Urbanism Law No. 350/2001 (the ”Urbanism Law”) was amended by Emergency Ordinance No. 7/2011, which has now been approved by Law No. 190/2013 (“Law 190”). According to the Parliament, the amendments assure the conformity of Romanian law with European principles of territorial and urban sustainable development.
The Urbanism Law is the main legal framework of Romania’s urbanism regime. The recent amendments are meant to harmonize the legal provisions with the updated construction regime, and to implement such provisions on the basis of a national territorial development strategy, avoiding chaotic urban development.
Based on the recent amendments, new regulations related to key urbanism documentations (PUZ – the zonal urbanism plan, PUD – the detailed urbanism plan and PUG – the general urbanism plan) have been issued.
One of the most controversial amendments is the right of private investors, irrespective of the type of new development, to initiate and fund a PUZ which may derogate from and amend the regulations established by the local urbanism documentations approved for a specific zone (i.e., PUG and the local urbanism regulations).
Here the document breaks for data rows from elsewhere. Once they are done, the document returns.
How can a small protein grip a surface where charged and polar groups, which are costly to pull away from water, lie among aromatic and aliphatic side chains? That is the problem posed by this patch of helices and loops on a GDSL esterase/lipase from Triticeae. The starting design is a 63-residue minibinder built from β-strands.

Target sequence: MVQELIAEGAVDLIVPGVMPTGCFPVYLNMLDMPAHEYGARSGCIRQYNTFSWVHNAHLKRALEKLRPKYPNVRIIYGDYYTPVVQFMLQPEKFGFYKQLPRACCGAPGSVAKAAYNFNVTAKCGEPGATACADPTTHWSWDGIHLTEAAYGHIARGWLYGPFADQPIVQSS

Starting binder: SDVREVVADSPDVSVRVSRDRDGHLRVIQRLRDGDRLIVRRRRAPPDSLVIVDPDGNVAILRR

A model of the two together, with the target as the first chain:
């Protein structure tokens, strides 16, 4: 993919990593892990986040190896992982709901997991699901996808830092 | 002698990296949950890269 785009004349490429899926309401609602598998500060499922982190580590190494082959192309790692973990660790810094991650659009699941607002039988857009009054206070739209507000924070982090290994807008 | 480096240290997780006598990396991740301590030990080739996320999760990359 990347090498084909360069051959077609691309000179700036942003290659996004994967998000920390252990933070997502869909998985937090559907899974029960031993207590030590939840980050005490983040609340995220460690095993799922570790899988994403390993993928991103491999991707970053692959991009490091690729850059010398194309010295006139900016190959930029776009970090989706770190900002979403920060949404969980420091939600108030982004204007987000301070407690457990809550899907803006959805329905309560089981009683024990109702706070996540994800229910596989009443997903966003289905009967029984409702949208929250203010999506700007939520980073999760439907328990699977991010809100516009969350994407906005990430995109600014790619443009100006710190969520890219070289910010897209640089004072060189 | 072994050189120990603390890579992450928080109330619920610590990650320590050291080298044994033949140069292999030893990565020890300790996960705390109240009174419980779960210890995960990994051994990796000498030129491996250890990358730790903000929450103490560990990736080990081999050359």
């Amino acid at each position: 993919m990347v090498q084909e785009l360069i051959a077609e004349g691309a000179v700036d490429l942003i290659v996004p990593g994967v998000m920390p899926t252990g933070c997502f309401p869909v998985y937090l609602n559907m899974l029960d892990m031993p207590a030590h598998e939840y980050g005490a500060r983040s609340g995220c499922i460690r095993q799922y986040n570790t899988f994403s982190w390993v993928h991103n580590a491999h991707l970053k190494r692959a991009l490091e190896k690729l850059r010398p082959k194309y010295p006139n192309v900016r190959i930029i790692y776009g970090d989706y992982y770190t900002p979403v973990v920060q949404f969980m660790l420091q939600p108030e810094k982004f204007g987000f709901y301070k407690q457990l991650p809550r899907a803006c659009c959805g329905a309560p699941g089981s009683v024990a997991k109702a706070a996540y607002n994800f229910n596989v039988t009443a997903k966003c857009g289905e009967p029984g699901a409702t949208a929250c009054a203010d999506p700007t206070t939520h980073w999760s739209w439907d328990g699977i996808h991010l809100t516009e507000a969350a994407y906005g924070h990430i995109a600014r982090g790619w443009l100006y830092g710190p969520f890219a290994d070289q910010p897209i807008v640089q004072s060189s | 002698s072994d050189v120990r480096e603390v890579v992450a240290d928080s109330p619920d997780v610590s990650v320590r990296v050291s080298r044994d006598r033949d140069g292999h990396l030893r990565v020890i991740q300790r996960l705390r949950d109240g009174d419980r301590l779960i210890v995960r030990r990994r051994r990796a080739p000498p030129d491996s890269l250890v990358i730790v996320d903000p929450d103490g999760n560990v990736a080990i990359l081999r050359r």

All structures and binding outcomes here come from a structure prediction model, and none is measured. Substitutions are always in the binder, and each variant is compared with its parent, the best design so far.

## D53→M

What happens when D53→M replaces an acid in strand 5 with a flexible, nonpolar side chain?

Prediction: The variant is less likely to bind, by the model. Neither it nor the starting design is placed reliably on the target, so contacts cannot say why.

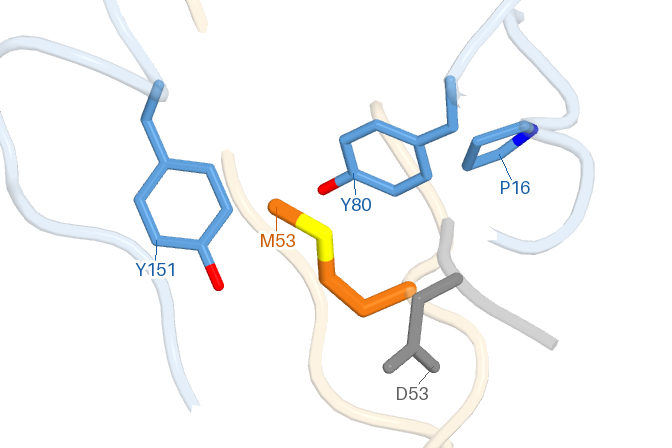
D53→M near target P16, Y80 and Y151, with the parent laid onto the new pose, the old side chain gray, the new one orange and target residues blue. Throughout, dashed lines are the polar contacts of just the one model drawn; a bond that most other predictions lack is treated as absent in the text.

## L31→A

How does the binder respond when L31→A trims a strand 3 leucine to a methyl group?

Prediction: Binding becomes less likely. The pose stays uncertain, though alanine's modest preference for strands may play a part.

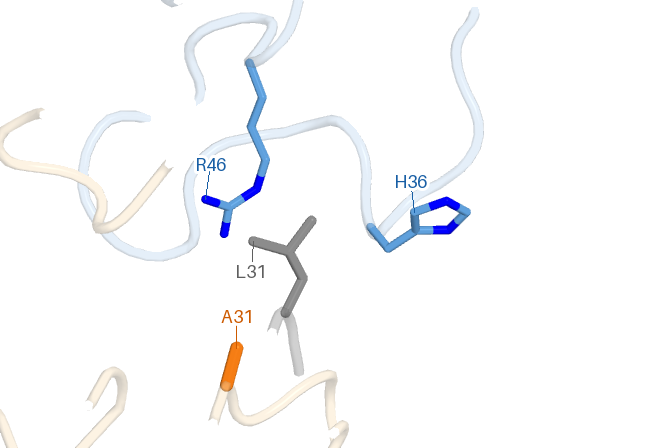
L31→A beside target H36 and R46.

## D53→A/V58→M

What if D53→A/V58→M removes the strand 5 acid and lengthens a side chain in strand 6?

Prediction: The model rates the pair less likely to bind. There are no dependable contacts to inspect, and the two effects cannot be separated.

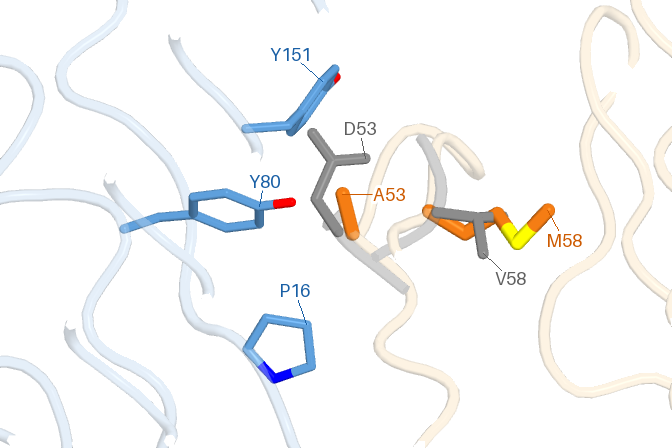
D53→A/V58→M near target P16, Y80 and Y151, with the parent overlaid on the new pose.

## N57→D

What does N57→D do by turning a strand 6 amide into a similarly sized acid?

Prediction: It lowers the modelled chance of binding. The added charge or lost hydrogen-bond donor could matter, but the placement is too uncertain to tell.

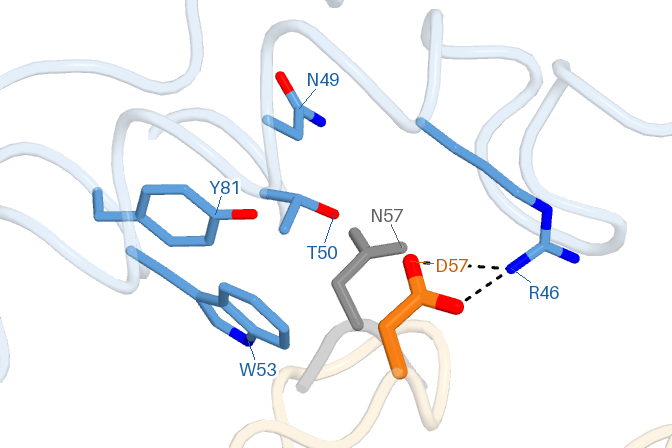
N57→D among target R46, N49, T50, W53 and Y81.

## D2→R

We note that, according to the previous provisions of the Urbanism Law, only local authorities were entitled to initiate such a PUZ, except for some limited categories of private investors which envisaged the development of industrial, commercial, cultural or technological parks, hypermarkets, supermarkets and residential neighborhoods.
However, the amendment of certain technical parameters established through the PUG (e.g., the coefficient of land utilization (CUT), by way of a PUZ is limited, as an approved CUT may only be exceeded by maximum 20% based on a PUZ. Nevertheless, this limitation will not apply in case of envisaged zones of economic interest, respectively industrial, commercial and technological parks, hypermarkets, supermarkets, services areas. etc.
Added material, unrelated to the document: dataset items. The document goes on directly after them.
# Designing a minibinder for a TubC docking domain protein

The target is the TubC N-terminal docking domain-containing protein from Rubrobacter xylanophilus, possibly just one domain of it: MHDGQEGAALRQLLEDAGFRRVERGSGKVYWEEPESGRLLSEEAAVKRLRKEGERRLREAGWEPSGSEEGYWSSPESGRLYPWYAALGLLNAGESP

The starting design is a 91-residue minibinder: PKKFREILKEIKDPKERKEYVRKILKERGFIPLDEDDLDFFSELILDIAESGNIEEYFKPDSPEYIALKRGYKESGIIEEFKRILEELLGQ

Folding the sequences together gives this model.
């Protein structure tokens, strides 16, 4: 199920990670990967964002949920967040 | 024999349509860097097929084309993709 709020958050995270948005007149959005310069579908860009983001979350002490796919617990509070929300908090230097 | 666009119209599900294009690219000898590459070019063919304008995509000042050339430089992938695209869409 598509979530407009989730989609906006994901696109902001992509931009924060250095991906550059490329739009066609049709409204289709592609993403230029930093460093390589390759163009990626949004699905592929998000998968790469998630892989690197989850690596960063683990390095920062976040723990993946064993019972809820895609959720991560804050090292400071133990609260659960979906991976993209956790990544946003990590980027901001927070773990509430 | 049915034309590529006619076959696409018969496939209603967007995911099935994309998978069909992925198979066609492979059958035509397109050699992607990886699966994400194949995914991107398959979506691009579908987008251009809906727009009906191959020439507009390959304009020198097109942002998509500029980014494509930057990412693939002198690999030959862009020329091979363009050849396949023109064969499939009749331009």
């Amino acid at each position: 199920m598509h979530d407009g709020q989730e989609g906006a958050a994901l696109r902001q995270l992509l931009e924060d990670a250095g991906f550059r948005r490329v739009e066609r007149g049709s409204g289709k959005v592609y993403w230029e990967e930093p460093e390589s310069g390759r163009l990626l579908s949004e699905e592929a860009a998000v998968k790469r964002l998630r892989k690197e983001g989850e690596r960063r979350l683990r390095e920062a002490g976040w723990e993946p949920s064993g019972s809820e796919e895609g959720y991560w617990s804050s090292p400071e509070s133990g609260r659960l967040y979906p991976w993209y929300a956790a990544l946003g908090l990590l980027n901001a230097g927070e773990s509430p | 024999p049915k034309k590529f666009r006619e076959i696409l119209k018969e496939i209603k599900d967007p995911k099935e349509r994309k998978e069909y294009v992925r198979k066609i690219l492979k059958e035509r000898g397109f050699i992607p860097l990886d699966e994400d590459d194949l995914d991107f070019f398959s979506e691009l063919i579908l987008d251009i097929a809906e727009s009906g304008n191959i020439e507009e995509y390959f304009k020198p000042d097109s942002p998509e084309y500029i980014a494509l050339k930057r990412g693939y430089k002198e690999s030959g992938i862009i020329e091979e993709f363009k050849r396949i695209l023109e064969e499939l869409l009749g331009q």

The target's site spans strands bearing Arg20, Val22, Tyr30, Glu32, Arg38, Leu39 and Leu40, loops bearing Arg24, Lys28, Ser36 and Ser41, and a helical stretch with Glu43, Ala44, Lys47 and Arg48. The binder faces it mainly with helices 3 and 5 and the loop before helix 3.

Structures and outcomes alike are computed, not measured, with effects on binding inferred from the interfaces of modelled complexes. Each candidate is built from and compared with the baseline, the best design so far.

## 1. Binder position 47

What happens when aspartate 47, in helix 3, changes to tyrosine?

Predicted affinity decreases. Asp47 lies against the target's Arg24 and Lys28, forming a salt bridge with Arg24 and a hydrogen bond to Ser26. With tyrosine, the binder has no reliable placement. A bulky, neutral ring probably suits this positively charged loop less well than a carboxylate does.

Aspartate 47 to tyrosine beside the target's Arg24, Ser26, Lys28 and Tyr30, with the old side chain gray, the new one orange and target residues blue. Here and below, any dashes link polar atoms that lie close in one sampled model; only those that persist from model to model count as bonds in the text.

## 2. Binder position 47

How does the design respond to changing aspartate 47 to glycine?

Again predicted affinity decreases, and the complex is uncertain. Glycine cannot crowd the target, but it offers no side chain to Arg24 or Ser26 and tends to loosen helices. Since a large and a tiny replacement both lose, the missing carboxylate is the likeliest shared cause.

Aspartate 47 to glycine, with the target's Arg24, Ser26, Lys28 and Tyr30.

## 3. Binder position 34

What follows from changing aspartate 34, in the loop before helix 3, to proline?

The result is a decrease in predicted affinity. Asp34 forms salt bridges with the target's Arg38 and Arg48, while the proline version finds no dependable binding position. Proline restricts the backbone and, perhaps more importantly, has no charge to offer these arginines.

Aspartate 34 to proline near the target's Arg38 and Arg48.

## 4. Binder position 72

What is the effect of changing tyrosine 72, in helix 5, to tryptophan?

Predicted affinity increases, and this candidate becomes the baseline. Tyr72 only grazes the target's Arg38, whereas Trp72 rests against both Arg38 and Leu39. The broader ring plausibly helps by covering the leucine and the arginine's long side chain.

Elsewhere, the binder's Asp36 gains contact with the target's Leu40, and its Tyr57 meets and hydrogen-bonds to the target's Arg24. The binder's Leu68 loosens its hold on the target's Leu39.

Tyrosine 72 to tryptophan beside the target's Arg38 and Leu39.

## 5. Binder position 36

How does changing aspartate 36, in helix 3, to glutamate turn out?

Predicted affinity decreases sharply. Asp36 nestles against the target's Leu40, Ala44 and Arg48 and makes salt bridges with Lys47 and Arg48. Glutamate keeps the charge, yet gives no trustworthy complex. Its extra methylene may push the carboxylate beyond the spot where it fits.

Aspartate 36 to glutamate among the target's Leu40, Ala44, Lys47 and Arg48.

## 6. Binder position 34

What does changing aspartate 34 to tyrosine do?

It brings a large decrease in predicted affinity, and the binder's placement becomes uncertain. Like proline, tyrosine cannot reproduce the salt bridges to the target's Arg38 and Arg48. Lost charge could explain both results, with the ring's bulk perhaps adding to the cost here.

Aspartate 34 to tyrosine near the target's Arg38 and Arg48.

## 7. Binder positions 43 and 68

Another controversial amendment to the Urbanism Law is the possibility of private investors to amend the approved technical parameters of protected areas, through new urbanism documentations (e.g., PUZ) which may be initiated/elaborated directly by such private investors. These amendments will be in any case based on an opportunity approval (Romanian: aviz de oportunitate), and may exceed the current parameters by only up to 20% as long as no modification will be brought to the general aspect of that area.
As for the PUG, the validity term of such documentation remains a maximum of 10 years, although such term may be extended by up to five years (instead of three as previously provided.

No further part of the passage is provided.